* _Data section_:
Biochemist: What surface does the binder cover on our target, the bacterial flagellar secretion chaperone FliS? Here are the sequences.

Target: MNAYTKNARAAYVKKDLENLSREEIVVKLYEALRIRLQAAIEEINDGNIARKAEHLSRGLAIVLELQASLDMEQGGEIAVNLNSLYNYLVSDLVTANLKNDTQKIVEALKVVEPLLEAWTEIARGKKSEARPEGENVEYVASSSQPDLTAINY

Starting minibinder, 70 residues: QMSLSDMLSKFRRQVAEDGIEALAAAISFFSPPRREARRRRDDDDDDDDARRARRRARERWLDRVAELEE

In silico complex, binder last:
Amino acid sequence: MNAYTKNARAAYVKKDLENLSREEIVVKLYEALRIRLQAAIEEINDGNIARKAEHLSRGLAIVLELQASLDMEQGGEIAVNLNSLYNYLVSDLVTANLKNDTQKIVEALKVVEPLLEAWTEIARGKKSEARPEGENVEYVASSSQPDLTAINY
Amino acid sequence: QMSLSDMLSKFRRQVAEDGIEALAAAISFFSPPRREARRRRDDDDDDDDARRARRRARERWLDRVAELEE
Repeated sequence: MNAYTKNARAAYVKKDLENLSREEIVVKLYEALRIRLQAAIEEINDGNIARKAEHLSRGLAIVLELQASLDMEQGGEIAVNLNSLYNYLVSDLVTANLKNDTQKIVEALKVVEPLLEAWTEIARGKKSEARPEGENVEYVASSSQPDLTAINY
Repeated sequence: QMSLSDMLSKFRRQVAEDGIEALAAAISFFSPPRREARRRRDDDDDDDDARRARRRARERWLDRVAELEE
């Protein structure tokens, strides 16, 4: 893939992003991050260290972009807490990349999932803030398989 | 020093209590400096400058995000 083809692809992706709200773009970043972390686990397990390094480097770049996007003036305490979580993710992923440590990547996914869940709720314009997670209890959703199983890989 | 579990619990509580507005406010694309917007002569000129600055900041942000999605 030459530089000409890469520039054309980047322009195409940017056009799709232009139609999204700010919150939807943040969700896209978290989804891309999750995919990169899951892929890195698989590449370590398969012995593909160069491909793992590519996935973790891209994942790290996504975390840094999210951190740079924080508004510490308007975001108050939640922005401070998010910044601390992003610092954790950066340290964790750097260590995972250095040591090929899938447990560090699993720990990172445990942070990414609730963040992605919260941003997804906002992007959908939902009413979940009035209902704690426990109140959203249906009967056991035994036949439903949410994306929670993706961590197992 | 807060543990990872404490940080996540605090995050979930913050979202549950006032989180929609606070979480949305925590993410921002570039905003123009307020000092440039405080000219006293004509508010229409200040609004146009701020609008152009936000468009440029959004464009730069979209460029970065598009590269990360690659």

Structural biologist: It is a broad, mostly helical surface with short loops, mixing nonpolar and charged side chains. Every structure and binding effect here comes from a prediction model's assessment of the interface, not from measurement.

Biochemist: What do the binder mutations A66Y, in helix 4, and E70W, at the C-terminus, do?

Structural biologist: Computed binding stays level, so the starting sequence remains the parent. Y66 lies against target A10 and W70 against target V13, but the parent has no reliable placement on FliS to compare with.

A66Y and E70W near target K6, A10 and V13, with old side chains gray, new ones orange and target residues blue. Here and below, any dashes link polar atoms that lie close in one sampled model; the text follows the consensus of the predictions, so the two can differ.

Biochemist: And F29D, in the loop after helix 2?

* _Problem_: The response consists of the lines above that contain "What".

* _Exercise answer_:
Biochemist: What surface does the binder cover on our target, the bacterial flagellar secretion chaperone FliS? Here are the sequences.
Biochemist: What do the binder mutations A66Y, in helix 4, and E70W, at the C-terminus, do?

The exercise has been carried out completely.